**TASK INSTRUCTIONS**
Wherever a line in the records below contains "strongly", copy that line.

**INFORMATION SUPPLIED**
****************************************

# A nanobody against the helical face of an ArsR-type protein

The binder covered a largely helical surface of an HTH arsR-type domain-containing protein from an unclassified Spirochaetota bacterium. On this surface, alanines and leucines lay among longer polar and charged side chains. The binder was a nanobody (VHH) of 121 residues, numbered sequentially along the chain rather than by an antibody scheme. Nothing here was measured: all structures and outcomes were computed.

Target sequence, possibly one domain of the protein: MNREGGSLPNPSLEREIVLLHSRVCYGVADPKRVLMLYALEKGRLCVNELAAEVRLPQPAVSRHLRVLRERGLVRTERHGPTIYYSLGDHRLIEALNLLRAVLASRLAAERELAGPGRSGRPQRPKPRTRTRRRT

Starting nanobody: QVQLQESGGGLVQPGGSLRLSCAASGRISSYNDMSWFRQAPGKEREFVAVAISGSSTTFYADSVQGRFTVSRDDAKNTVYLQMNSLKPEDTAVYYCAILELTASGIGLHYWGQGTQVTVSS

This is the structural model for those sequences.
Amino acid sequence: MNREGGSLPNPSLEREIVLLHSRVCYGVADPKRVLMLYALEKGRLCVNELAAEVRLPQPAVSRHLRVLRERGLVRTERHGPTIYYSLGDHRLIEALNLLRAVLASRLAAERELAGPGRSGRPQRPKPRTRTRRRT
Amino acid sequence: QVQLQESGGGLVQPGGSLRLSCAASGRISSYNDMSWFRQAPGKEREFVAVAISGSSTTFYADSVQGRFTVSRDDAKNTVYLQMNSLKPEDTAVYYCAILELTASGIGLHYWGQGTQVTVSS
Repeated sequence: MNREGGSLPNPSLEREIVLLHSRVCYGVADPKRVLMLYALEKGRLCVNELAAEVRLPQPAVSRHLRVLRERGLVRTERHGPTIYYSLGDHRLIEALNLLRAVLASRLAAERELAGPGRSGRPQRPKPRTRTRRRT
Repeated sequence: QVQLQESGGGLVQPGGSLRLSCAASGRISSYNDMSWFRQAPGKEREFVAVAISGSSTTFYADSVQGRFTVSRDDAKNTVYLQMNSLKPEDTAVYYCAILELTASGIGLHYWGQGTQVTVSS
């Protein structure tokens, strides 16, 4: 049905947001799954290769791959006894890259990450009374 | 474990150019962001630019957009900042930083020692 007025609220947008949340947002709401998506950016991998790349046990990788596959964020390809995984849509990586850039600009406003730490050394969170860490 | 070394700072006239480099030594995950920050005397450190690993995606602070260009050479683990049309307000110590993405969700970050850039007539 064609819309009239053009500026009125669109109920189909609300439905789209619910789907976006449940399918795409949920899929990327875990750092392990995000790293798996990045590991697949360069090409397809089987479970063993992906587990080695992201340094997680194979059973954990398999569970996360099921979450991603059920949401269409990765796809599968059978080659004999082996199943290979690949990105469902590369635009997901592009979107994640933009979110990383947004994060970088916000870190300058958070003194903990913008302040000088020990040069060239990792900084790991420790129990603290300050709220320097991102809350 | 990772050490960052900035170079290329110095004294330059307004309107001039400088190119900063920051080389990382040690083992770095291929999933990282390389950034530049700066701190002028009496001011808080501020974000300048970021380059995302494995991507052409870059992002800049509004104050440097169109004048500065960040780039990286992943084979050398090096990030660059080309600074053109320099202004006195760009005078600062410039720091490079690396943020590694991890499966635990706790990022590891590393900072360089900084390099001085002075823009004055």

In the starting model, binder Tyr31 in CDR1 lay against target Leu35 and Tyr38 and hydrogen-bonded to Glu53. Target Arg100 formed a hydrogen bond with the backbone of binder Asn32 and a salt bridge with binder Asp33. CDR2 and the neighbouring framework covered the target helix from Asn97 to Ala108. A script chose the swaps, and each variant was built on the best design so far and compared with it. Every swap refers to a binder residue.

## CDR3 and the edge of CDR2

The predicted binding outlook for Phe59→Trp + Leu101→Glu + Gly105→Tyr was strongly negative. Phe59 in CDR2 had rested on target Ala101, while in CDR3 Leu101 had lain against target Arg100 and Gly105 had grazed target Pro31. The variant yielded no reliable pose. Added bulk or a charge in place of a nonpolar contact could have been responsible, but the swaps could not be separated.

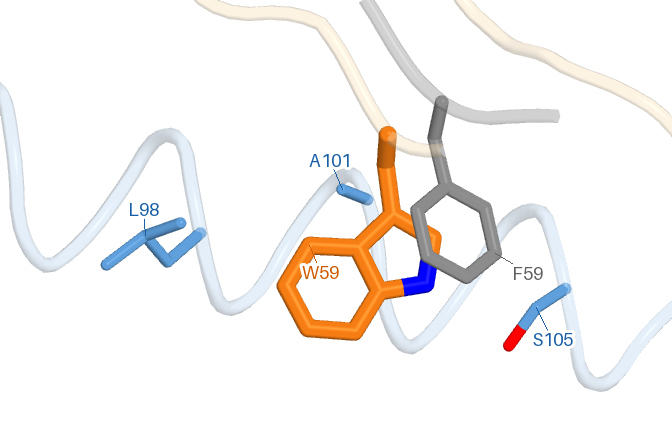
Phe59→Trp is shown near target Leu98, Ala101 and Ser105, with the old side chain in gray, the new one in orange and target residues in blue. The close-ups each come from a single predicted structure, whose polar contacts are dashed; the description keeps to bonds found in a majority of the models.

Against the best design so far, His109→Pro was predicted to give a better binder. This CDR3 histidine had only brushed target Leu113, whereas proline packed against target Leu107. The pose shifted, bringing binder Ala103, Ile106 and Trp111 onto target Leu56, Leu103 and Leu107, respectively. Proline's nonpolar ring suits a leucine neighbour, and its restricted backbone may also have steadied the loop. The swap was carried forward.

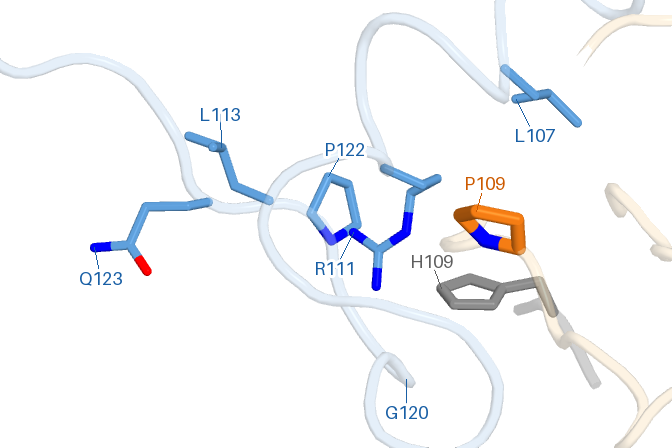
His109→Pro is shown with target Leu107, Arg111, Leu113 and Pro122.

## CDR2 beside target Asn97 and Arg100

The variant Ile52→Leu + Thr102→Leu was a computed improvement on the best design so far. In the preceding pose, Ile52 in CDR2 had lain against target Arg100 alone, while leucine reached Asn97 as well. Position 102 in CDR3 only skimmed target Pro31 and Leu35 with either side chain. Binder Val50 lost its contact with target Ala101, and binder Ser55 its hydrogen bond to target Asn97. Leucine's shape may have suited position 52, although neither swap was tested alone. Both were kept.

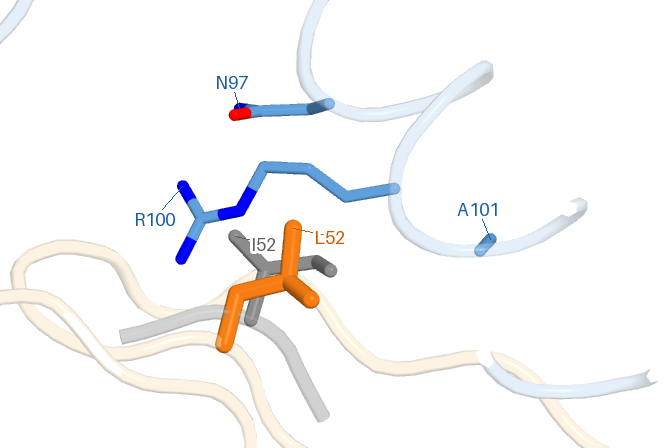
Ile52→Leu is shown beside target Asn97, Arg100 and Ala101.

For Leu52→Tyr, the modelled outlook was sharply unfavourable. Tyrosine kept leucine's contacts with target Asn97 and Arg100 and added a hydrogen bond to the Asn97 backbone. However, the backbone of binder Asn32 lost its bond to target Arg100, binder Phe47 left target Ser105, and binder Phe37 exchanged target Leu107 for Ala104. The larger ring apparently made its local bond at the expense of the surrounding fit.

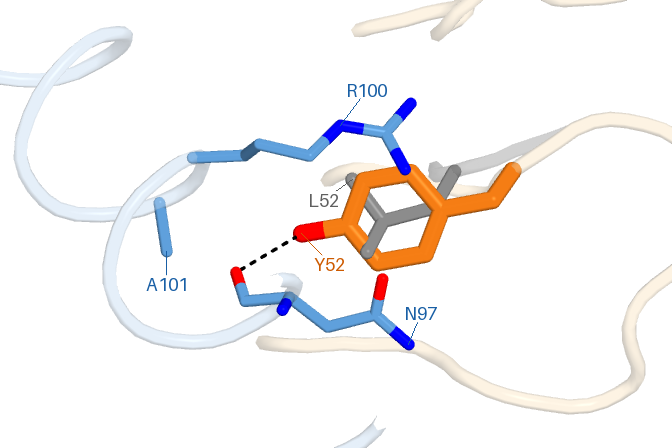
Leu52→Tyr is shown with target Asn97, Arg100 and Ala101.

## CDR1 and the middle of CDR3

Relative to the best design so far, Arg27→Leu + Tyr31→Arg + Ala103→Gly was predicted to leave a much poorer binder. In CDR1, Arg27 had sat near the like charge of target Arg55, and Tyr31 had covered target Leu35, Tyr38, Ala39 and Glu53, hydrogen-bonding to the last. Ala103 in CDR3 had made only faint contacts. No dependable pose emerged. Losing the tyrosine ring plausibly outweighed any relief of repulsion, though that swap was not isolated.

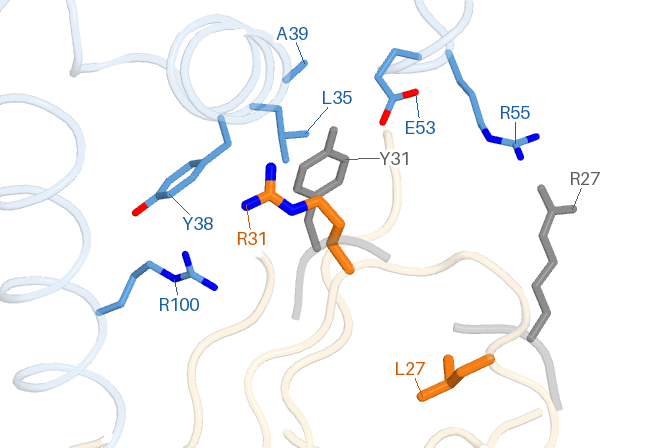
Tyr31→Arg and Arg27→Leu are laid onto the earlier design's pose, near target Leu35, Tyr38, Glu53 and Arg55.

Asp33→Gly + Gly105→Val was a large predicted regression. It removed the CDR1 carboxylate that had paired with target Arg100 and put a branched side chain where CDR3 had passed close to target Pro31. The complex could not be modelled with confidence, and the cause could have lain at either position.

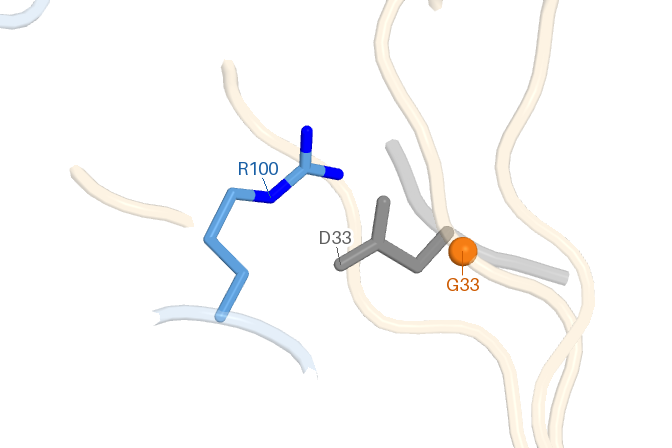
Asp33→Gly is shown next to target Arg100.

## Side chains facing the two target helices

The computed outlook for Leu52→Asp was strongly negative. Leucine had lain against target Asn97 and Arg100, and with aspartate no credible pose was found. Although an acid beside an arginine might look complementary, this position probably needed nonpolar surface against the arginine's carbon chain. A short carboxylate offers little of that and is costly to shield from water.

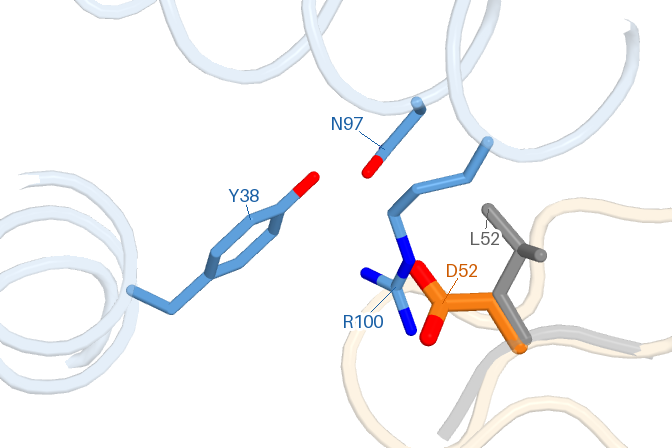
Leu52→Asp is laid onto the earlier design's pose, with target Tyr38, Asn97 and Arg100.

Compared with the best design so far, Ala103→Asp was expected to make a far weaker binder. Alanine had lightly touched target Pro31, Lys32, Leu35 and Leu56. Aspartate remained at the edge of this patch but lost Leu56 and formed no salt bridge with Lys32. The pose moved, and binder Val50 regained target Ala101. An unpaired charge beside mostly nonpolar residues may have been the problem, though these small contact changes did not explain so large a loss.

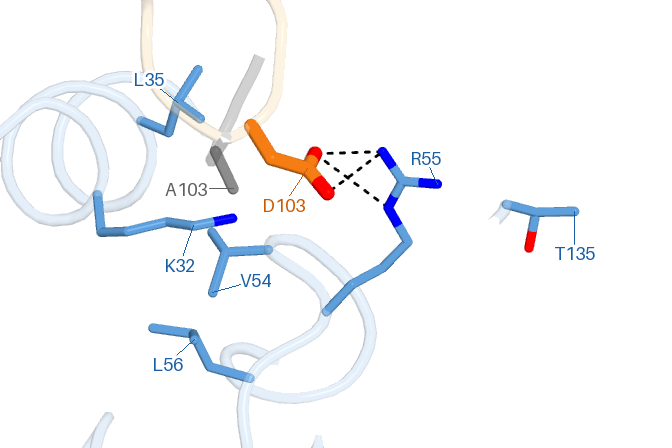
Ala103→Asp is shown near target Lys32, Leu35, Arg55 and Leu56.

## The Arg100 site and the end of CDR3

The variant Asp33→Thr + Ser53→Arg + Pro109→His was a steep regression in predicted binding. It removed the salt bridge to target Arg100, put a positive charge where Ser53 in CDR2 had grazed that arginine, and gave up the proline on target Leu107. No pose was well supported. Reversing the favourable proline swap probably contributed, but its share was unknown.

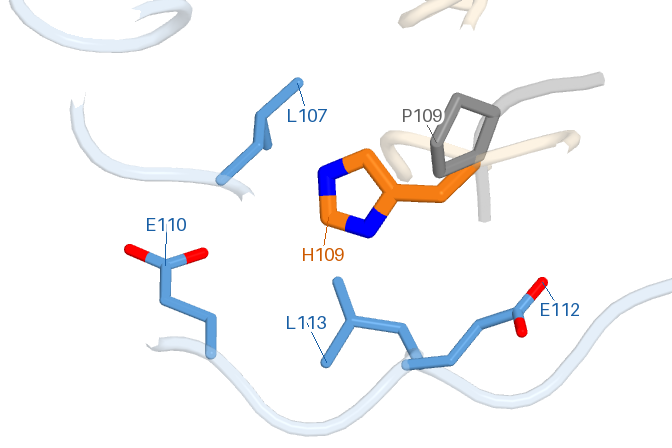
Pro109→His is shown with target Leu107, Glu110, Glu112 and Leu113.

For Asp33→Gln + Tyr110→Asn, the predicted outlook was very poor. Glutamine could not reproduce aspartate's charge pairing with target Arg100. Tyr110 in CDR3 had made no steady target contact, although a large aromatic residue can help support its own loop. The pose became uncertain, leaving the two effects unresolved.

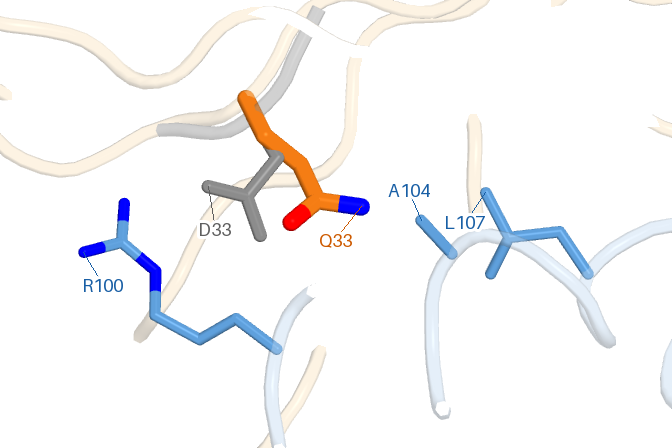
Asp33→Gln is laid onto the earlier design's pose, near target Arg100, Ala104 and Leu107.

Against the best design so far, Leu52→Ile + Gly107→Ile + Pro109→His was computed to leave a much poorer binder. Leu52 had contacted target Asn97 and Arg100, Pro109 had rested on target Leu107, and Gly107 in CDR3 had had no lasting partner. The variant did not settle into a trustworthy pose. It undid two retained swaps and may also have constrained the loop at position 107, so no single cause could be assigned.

****************************************

**SOLUTION TO THIS PROBLEM**
The predicted binding outlook for Phe59→Trp + Leu101→Glu + Gly105→Tyr was strongly negative. Phe59 in CDR2 had rested on target Ala101, while in CDR3 Leu101 had lain against target Arg100 and Gly105 had grazed target Pro31. The variant yielded no reliable pose. Added bulk or a charge in place of a nonpolar contact could have been responsible, but the swaps could not be separated.
The computed outlook for Leu52→Asp was strongly negative. Leucine had lain against target Asn97 and Arg100, and with aspartate no credible pose was found. Although an acid beside an arginine might look complementary, this position probably needed nonpolar surface against the arginine's carbon chain. A short carboxylate offers little of that and is costly to shield from water.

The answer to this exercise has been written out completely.